=== Material provided ===

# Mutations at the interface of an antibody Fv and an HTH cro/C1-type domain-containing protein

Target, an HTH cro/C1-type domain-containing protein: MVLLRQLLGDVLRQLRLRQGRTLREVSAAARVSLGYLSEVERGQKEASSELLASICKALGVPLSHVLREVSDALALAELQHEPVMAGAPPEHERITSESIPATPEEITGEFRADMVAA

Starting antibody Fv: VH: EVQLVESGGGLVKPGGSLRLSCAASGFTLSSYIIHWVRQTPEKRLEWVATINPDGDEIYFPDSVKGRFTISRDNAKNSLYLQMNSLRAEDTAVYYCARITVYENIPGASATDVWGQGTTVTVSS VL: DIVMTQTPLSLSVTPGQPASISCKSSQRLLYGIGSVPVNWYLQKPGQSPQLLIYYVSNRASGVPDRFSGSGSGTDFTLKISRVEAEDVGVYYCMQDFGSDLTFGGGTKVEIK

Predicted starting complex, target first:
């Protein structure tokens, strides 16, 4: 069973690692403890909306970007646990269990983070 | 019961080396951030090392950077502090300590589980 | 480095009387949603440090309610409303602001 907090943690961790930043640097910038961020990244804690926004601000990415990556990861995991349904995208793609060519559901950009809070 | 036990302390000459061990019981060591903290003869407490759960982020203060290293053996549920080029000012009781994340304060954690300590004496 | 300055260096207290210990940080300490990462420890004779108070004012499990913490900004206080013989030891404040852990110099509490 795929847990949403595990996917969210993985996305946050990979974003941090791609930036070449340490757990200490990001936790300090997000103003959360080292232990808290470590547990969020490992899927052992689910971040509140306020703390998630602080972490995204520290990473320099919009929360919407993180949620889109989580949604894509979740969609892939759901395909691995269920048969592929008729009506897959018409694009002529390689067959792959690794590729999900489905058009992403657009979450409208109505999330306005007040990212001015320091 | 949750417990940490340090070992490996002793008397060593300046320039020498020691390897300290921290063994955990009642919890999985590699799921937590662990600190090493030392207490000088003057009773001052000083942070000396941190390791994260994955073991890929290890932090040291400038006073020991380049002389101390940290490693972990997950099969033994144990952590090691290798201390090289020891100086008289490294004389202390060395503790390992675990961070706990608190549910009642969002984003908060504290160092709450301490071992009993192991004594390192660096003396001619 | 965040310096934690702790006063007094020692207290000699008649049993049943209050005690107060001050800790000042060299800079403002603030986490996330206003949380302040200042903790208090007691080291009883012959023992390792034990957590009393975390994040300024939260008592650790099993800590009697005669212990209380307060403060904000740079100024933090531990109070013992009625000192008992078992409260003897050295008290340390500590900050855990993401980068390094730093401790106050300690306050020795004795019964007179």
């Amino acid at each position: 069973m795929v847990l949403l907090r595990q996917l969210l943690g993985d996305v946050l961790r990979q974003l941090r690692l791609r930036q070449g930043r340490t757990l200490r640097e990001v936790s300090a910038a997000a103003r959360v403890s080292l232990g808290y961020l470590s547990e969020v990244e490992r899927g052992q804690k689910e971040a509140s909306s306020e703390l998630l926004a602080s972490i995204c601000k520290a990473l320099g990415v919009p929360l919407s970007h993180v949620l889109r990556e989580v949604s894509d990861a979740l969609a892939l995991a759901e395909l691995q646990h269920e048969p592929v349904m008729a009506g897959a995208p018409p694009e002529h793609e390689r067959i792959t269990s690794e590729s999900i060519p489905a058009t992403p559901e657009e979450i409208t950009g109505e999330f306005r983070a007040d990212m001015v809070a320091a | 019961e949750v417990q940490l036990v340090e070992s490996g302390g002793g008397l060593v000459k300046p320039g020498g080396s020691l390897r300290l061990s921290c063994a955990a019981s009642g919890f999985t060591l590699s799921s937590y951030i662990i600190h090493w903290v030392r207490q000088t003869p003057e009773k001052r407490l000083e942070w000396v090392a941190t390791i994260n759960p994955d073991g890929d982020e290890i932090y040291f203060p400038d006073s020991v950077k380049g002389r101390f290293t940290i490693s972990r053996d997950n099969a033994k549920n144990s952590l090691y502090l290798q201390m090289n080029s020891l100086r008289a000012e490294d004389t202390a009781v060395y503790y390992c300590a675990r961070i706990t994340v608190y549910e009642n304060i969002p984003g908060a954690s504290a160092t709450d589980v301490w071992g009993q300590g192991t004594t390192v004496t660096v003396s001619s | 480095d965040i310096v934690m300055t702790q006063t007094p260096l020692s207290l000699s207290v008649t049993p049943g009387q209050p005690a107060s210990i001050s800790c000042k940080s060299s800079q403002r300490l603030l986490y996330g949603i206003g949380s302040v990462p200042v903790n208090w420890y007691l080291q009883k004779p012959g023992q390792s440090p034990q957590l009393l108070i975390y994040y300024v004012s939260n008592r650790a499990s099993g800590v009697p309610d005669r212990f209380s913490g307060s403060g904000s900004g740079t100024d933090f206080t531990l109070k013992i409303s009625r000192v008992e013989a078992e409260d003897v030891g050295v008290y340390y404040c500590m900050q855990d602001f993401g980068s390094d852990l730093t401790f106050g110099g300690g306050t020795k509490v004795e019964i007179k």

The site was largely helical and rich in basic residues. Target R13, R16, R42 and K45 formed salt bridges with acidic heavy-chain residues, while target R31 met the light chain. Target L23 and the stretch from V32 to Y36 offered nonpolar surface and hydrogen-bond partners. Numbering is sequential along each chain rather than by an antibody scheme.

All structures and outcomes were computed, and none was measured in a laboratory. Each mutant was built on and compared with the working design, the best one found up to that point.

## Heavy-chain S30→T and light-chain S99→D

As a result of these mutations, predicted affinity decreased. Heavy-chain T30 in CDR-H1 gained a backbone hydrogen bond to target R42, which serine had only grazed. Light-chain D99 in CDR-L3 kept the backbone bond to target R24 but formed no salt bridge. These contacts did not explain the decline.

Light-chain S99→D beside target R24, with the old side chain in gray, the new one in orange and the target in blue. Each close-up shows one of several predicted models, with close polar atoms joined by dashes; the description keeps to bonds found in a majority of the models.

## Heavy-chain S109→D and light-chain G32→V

===
=== Material provided ===

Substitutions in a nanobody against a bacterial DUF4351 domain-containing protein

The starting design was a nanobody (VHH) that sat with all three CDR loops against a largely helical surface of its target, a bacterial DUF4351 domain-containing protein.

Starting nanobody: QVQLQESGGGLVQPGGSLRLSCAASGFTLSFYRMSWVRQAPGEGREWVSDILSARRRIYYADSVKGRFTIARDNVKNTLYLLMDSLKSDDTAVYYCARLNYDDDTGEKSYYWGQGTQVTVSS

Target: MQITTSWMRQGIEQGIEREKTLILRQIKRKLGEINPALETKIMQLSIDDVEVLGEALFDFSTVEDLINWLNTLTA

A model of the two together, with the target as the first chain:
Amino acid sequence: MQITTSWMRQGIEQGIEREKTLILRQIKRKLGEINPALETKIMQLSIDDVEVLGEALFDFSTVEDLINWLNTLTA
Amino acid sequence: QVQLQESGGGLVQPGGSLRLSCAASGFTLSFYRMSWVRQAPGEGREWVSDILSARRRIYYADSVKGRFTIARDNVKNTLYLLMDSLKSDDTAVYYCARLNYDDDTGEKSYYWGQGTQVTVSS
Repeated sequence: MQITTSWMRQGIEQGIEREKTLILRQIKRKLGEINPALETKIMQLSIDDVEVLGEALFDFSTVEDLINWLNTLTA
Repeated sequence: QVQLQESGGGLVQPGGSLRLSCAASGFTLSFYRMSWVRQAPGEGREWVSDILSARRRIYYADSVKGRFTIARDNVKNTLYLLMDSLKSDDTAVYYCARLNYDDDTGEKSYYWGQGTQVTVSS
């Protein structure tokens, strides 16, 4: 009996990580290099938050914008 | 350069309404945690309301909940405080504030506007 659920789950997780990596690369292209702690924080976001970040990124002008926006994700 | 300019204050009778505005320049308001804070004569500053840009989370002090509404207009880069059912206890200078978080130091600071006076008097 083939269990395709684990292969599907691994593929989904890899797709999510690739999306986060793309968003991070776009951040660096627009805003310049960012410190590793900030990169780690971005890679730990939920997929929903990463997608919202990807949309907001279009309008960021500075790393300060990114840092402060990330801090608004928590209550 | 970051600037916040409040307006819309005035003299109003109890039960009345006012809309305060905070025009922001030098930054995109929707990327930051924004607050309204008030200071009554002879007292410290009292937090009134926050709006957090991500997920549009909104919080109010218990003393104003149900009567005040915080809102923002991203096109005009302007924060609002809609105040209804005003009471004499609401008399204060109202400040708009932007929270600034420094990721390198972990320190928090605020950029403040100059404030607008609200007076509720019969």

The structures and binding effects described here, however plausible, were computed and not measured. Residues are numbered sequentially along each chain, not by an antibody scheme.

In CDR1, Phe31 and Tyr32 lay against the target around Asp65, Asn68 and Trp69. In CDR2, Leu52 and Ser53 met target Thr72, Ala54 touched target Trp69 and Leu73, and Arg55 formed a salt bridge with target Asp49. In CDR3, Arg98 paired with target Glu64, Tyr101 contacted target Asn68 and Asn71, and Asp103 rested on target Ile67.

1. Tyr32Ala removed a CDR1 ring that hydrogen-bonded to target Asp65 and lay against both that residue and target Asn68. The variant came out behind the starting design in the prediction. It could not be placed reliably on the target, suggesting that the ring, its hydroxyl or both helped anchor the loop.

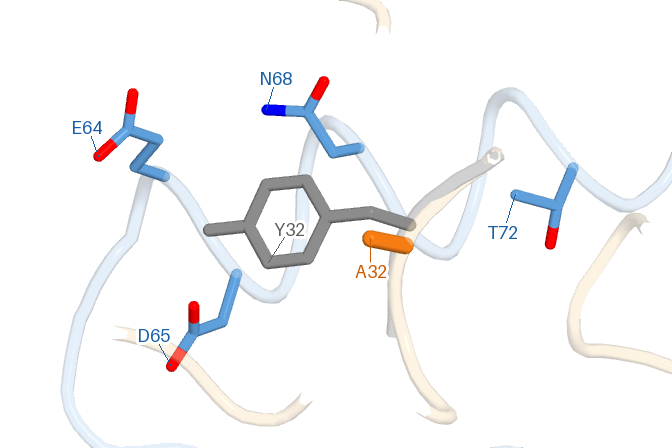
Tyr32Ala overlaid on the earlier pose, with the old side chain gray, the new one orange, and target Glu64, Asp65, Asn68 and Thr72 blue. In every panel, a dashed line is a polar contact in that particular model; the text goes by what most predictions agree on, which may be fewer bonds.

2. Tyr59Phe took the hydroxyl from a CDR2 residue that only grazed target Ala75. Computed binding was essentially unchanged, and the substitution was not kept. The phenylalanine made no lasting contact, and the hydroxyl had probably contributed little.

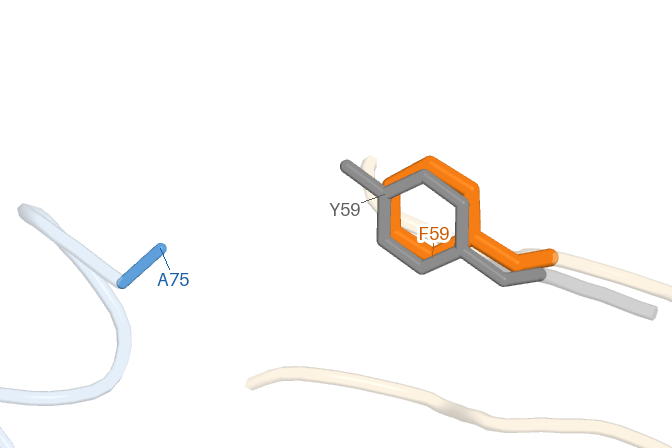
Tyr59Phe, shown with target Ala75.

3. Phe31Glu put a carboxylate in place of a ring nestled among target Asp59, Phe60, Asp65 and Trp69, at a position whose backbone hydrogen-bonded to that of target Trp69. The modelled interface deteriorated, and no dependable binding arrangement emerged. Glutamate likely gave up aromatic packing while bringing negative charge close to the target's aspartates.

===

◆ Your goal
Print exactly the lines above from the one with "# Mutations at" to the one with "Target, an HTH", including both.

◆ Solution for this task
# Mutations at the interface of an antibody Fv and an HTH cro/C1-type domain-containing protein

Target, an HTH cro/C1-type domain-containing protein: MVLLRQLLGDVLRQLRLRQGRTLREVSAAARVSLGYLSEVERGQKEASSELLASICKALGVPLSHVLREVSDALALAELQHEPVMAGAPPEHERITSESIPATPEEITGEFRADMVAA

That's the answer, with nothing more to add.